Data records

■ ■ ■ ■ ■

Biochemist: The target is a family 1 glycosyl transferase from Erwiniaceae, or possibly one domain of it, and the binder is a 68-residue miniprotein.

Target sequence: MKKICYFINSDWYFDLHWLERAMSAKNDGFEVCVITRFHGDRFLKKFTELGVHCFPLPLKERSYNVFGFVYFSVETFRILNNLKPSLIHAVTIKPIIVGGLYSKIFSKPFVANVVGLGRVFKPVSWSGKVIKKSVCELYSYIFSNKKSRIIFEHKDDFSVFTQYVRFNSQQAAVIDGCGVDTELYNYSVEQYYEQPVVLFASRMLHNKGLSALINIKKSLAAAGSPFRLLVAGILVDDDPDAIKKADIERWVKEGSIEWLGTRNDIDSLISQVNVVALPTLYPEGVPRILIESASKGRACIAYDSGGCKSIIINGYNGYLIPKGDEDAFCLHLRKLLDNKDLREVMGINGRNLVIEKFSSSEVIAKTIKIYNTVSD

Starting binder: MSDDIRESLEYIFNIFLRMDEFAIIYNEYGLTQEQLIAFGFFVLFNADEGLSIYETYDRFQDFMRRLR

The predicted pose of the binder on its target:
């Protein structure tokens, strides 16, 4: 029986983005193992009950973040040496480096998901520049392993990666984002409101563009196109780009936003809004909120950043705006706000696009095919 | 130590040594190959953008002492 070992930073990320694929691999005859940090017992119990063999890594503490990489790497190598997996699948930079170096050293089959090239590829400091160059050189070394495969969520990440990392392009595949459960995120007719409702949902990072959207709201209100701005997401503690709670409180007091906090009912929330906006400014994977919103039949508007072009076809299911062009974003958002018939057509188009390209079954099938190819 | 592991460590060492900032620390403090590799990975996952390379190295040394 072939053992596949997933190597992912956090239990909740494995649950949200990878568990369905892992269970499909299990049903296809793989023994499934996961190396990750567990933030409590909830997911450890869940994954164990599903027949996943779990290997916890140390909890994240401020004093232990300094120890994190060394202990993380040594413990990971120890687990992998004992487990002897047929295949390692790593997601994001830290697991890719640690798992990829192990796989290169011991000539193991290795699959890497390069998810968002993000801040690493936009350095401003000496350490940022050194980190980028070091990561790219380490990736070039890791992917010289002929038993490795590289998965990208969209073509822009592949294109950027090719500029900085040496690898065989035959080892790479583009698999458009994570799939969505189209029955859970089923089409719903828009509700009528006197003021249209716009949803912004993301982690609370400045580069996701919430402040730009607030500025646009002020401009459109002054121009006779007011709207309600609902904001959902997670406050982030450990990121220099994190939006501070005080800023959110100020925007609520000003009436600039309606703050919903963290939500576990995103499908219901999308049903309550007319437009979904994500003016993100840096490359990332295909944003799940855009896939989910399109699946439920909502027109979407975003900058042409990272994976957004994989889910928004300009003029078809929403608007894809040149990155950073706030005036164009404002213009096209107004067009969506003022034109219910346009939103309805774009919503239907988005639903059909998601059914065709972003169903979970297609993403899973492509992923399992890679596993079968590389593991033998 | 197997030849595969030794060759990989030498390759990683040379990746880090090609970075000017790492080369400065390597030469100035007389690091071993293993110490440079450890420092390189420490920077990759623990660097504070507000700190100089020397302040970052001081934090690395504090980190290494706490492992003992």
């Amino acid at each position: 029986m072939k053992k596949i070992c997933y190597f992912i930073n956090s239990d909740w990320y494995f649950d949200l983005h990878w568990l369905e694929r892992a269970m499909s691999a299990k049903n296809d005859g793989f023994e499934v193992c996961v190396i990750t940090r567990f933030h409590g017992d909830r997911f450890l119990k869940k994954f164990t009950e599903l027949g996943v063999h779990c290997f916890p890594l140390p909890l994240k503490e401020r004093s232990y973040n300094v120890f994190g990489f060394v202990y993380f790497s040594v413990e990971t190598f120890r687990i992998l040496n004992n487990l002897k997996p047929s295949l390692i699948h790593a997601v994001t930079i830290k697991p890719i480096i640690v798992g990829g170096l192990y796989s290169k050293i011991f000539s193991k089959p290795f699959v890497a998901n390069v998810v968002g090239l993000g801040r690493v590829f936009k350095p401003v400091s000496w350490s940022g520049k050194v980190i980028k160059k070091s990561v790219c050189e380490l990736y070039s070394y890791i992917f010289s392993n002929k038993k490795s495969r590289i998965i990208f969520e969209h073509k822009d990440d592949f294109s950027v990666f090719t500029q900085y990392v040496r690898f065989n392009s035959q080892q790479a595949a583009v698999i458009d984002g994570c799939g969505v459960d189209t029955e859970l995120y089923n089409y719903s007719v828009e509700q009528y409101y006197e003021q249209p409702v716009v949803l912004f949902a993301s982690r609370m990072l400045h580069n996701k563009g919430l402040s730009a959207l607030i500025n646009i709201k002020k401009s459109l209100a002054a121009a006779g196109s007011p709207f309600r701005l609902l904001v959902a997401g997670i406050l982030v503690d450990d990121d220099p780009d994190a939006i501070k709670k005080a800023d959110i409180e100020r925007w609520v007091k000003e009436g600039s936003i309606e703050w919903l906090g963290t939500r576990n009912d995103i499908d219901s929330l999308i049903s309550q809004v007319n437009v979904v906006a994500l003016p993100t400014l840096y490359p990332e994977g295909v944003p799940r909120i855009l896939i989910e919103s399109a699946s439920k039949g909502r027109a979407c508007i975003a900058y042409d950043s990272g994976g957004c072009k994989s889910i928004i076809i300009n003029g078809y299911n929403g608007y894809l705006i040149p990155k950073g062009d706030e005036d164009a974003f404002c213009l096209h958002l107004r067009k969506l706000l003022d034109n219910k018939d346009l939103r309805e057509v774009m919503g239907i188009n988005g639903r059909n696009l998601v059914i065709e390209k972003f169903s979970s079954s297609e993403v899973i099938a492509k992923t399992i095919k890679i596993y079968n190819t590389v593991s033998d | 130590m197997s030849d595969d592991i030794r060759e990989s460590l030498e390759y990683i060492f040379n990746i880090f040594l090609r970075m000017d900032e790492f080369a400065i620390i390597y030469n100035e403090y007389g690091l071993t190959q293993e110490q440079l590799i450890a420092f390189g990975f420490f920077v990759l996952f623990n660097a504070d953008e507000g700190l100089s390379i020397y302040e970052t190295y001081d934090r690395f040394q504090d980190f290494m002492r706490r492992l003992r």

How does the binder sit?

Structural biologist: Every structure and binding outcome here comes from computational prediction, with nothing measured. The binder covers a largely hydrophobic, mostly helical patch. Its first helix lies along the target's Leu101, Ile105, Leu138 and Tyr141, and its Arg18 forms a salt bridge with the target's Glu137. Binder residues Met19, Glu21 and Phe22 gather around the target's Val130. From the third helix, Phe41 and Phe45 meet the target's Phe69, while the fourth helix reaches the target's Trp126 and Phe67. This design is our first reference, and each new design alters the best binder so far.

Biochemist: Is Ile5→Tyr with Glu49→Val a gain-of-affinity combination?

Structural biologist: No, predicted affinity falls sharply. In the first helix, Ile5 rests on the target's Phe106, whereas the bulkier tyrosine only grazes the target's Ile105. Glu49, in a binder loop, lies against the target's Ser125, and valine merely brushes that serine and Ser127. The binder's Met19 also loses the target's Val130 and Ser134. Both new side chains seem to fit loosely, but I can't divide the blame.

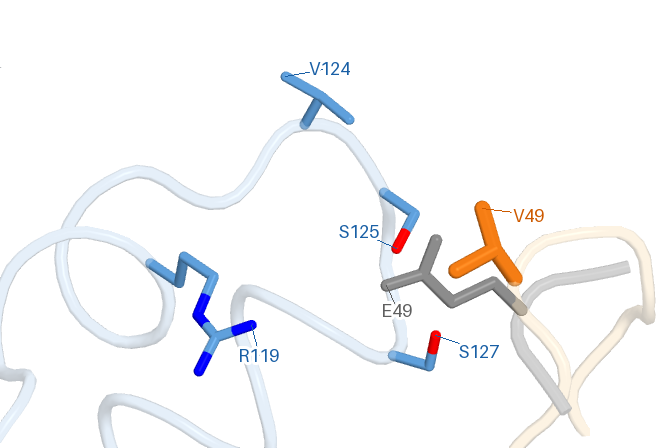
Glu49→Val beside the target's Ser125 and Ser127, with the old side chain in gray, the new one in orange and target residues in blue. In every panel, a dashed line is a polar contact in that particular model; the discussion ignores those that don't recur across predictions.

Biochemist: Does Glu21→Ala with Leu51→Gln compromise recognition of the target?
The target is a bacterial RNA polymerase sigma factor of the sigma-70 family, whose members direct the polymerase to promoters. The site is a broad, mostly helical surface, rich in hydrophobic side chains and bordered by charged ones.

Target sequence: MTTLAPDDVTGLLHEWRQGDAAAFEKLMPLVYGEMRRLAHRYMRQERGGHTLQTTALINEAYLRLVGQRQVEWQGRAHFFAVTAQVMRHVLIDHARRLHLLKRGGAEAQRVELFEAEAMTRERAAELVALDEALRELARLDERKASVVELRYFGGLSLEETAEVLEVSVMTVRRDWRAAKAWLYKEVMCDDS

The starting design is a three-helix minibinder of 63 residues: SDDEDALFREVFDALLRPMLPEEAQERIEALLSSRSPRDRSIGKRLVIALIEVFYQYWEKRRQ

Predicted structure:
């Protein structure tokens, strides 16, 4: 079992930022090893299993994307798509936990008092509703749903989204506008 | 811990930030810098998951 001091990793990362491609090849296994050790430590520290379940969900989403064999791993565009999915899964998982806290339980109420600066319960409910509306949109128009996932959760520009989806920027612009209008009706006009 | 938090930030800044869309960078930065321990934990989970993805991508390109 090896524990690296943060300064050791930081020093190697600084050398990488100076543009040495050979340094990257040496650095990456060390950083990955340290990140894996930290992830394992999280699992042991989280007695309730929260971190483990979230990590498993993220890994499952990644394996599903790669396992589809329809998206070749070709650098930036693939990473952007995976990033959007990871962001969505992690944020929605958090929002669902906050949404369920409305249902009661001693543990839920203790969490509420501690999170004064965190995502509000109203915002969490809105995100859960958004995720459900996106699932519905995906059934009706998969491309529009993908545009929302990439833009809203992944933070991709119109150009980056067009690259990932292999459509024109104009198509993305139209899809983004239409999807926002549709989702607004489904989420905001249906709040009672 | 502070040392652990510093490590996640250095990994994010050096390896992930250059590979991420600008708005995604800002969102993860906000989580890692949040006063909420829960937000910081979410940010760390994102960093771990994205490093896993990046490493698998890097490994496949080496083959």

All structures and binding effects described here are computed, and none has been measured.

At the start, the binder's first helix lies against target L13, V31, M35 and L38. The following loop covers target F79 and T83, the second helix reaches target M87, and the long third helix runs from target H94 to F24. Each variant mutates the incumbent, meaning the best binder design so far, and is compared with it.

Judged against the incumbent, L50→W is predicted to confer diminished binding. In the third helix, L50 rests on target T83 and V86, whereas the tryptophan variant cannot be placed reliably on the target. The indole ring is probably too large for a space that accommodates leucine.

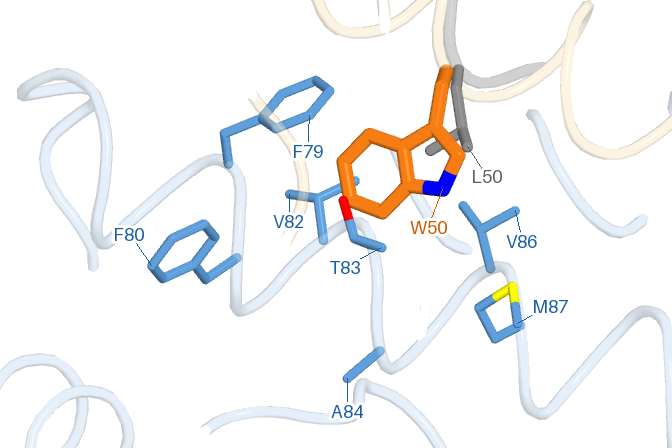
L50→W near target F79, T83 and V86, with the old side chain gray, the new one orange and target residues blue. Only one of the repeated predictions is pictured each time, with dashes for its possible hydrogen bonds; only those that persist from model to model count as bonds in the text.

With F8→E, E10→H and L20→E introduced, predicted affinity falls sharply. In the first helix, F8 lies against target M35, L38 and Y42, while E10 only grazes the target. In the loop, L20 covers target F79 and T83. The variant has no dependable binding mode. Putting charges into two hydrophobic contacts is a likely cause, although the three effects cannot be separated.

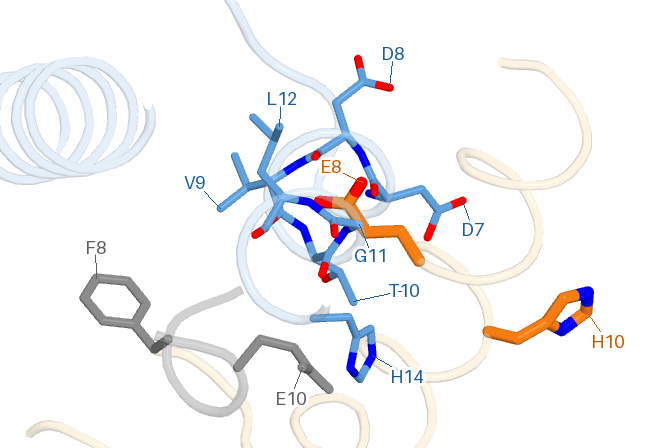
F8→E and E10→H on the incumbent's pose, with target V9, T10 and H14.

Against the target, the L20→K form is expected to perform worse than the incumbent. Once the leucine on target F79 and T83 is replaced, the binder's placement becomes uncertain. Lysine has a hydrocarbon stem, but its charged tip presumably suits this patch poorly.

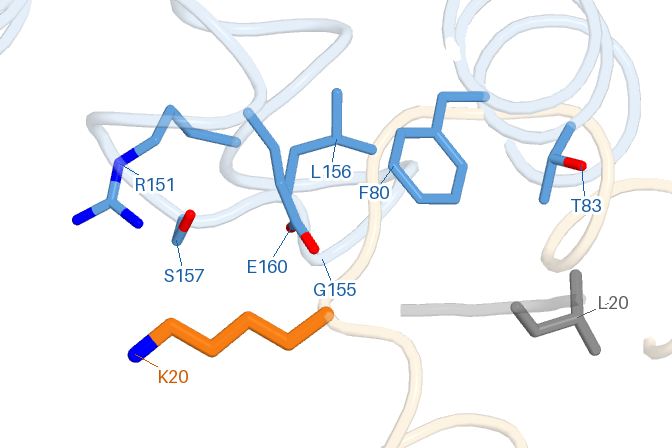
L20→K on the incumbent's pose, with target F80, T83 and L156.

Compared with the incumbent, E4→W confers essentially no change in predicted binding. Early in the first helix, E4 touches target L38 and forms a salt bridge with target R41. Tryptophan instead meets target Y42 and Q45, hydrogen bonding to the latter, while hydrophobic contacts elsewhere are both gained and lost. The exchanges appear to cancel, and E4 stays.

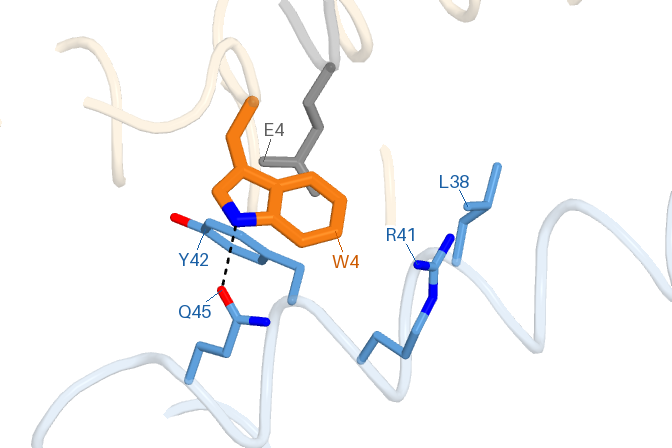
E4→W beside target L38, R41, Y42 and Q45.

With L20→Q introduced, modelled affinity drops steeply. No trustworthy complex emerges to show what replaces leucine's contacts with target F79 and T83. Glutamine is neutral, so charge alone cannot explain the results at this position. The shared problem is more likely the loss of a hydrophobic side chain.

■ ■ ■ ■ ■

§ THE TASK
Wherever a line of the data above contains "helical", copy that line.

§ ANSWER TO THIS EXERCISE
Structural biologist: Every structure and binding outcome here comes from computational prediction, with nothing measured. The binder covers a largely hydrophobic, mostly helical patch. Its first helix lies along the target's Leu101, Ile105, Leu138 and Tyr141, and its Arg18 forms a salt bridge with the target's Glu137. Binder residues Met19, Glu21 and Phe22 gather around the target's Val130. From the third helix, Phe41 and Phe45 meet the target's Phe69, while the fourth helix reaches the target's Trp126 and Phe67. This design is our first reference, and each new design alters the best binder so far.
The target is a bacterial RNA polymerase sigma factor of the sigma-70 family, whose members direct the polymerase to promoters. The site is a broad, mostly helical surface, rich in hydrophobic side chains and bordered by charged ones.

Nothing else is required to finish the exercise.